Aunt Cal seemed to come back with a start. “Get out if you wish, Rose,” she said. “I hardly think I care to do so.”
“Oh, come on,” Miss Blossom urged. “Stretch your legs a little.” She began, as she spoke, lowering her massive bulk onto the running board. We gave her a hand over the wall, though she was surprisingly agile for one of her size. The tall grass fell away before her as at the advance of a steam roller. “My,” she exclaimed, “what a jungle!” She turned again, “Come on, Cal,” she urged.

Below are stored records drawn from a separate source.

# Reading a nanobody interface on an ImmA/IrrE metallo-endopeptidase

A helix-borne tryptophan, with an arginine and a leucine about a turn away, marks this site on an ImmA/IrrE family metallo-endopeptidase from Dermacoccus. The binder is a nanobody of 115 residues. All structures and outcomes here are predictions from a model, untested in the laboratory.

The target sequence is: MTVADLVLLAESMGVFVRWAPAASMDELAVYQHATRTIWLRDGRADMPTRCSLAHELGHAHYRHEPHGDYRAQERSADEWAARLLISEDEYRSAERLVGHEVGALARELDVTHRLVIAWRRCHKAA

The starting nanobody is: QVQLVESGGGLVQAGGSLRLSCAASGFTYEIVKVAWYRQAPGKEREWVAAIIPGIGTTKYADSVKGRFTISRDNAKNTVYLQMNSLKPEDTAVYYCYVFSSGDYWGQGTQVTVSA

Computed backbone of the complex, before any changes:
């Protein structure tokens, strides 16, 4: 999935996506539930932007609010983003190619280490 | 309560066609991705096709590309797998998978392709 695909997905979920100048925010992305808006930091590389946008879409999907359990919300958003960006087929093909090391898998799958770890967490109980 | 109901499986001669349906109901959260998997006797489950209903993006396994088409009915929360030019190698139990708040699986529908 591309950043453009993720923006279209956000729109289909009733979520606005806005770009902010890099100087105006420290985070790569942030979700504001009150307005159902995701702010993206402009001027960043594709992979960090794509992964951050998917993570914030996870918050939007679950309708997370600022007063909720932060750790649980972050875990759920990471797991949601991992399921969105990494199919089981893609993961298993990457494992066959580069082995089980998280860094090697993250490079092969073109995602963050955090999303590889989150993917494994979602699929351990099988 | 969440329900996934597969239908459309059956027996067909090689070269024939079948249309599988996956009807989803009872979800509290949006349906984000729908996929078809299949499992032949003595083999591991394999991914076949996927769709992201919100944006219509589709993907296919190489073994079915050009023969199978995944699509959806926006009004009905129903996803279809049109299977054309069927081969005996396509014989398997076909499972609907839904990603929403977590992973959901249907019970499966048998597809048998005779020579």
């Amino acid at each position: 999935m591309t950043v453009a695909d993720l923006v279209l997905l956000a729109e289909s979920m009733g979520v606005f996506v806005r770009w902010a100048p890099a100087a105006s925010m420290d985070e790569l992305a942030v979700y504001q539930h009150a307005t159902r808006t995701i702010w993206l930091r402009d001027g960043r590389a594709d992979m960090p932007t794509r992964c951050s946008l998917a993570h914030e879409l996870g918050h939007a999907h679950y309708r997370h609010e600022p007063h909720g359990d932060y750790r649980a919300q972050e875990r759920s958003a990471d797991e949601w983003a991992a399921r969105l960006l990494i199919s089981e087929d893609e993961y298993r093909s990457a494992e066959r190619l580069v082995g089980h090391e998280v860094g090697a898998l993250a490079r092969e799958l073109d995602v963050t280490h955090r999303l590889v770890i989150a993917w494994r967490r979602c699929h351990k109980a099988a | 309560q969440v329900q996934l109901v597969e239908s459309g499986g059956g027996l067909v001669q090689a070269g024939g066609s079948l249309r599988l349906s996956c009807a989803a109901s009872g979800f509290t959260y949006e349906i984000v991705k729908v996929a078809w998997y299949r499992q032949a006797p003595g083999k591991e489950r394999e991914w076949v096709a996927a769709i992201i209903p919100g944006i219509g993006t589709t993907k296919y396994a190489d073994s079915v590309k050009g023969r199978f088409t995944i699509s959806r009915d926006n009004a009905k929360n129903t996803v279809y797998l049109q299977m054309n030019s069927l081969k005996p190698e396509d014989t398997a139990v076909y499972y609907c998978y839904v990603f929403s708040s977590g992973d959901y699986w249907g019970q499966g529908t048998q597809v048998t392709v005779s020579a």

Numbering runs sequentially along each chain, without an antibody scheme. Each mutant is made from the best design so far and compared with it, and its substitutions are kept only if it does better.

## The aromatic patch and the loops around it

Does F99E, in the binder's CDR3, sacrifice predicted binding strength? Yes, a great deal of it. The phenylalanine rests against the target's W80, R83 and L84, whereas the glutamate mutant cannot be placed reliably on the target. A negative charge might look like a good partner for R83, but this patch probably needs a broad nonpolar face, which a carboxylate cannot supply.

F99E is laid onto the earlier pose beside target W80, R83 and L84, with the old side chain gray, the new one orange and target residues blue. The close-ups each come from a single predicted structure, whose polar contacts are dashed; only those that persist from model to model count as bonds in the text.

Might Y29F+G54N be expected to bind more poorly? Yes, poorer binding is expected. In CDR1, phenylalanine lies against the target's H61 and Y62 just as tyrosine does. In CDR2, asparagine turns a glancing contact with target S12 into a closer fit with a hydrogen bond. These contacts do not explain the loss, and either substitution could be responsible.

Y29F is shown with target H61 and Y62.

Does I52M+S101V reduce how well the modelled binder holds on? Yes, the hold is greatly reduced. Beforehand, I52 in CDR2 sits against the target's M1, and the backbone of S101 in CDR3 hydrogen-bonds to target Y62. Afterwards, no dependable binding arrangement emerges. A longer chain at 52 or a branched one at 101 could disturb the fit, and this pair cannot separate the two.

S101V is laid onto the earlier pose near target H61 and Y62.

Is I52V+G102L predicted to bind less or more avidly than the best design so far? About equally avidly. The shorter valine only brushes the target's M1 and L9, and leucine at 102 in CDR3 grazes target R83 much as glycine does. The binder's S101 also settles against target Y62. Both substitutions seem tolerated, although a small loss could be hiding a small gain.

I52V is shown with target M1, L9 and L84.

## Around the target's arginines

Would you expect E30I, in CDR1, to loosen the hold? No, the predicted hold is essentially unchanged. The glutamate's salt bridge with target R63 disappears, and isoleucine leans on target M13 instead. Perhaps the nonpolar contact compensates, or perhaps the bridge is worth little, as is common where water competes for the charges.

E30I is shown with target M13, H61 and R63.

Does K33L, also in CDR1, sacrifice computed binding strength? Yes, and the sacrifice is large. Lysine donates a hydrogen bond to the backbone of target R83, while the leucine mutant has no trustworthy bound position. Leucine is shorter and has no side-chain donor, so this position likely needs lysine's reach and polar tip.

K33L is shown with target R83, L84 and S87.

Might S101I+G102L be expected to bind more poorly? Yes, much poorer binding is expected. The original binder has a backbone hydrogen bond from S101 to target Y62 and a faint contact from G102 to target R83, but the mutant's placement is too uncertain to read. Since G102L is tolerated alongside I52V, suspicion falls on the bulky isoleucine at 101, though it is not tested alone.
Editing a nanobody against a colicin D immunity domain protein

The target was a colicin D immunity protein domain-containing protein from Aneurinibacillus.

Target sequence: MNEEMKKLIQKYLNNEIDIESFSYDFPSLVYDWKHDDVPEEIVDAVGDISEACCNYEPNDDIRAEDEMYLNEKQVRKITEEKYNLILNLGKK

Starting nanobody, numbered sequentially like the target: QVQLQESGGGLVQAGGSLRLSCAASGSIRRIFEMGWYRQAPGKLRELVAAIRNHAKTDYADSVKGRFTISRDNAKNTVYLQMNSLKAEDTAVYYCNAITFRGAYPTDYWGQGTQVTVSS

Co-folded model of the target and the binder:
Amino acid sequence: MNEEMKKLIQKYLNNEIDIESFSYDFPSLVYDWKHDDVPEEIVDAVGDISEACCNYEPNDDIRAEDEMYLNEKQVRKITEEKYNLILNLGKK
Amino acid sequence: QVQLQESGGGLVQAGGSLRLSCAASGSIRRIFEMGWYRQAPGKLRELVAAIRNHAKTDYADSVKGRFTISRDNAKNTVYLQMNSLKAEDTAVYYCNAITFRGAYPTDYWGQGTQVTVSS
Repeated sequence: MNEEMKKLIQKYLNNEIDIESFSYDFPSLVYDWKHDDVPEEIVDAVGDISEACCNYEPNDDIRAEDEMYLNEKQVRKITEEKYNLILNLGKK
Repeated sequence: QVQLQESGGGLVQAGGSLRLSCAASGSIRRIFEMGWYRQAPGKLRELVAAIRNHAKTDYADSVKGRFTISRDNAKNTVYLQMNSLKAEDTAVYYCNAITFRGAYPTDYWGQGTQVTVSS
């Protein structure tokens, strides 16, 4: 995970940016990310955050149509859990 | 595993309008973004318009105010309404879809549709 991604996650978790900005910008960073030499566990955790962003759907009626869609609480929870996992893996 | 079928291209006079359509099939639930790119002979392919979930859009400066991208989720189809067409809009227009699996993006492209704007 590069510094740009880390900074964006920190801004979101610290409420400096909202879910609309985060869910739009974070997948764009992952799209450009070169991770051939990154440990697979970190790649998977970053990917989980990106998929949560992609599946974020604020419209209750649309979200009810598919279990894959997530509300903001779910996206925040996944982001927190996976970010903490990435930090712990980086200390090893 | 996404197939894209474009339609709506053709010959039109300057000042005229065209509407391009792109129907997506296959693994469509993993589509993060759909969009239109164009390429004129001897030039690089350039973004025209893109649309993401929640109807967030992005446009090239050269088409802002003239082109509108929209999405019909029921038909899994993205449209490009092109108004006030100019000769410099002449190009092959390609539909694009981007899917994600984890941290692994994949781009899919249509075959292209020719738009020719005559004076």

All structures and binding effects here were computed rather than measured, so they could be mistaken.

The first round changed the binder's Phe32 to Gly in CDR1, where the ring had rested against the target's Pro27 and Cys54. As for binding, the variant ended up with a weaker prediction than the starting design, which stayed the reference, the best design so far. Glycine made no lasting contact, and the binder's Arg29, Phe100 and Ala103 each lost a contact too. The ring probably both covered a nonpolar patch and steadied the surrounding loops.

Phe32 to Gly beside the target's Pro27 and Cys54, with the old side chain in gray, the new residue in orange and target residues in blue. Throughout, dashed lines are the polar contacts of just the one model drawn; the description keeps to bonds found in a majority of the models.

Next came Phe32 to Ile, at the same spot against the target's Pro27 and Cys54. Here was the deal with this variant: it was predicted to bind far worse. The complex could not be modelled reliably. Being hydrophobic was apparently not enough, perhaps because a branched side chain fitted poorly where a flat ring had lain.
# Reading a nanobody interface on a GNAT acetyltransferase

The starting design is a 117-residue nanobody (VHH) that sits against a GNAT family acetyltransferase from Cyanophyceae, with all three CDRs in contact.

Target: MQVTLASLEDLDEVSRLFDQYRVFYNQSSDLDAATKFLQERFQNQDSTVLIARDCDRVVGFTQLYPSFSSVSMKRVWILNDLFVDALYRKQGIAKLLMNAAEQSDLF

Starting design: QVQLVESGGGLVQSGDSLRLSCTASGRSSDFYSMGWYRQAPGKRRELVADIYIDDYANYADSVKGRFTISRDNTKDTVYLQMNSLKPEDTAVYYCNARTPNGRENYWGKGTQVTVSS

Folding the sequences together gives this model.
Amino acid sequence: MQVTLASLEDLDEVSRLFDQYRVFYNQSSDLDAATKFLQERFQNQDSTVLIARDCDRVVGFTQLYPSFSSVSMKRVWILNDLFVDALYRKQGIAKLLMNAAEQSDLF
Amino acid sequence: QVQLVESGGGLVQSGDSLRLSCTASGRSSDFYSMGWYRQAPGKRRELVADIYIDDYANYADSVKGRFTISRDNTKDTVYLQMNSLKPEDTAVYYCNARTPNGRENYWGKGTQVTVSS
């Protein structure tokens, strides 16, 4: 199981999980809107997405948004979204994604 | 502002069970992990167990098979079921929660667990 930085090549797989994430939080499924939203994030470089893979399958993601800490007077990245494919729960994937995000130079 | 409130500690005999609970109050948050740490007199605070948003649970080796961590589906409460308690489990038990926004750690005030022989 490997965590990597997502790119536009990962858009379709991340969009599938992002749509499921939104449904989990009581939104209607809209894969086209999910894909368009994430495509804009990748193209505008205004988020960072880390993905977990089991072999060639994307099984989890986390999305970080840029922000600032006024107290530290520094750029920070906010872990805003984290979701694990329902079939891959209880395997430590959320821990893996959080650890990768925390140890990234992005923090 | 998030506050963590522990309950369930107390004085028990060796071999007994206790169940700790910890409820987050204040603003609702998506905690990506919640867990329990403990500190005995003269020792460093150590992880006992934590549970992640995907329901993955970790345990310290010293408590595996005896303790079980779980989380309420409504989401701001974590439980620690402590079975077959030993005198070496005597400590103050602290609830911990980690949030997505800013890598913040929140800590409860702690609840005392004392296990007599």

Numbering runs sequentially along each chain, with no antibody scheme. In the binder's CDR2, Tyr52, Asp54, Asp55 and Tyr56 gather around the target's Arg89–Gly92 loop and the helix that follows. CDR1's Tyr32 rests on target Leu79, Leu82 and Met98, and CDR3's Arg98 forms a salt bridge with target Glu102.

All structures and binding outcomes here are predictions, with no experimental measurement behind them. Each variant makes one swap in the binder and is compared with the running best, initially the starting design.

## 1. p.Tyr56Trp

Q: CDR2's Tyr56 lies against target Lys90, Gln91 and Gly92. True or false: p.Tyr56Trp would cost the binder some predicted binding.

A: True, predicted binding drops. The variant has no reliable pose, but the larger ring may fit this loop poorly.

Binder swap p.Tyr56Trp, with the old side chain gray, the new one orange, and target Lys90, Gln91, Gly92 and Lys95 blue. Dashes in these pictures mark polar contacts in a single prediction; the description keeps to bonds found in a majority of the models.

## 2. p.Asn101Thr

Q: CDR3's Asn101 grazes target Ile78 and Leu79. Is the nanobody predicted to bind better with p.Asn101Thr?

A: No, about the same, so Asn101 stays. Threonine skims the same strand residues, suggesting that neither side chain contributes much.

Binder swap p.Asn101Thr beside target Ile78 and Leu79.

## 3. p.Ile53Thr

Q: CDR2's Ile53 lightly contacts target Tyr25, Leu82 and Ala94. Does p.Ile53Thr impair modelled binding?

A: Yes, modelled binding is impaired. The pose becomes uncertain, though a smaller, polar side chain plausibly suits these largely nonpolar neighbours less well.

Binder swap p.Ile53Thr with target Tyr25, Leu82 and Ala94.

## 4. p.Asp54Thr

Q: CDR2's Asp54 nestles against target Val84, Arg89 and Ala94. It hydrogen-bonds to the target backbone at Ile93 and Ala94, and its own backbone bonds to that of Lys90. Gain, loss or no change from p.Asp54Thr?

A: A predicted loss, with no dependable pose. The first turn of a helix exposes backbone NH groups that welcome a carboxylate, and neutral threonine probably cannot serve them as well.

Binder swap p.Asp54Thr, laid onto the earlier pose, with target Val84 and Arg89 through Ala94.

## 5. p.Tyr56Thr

Aunt Cal seemed to hesitate. And then I saw that she, too, was getting out of the car. We came, all five of us, back to the garden. Michael was still absent. Miss Blossom sank panting on the edge of the fountain. “My land! It’s just a crime to let a place run down like this!” she commented. “’Member the time we went wading in this fountain, Cal?”
But Aunt Cal, if she remembered, did not say so. She was standing erect, gazing about her. And it was not so much sorrow at the sight of the neglect and decay that I read in her face as regret for something that is past and gone forever.
Suddenly Michael came advancing toward us. “Hullo, there,” Miss Blossom called. “Is the house unlocked? Could we go inside?”
To my amazement Michael nodded. “Yes,” he said, “it’s unlocked.”
“But I thought you said,” Eve began and then stopped.
“Good!” said Miss Blossom. “Then we can take a look around.”
“Oh, no, Rose!” Aunt Cal spoke up sharply. “Not inside!”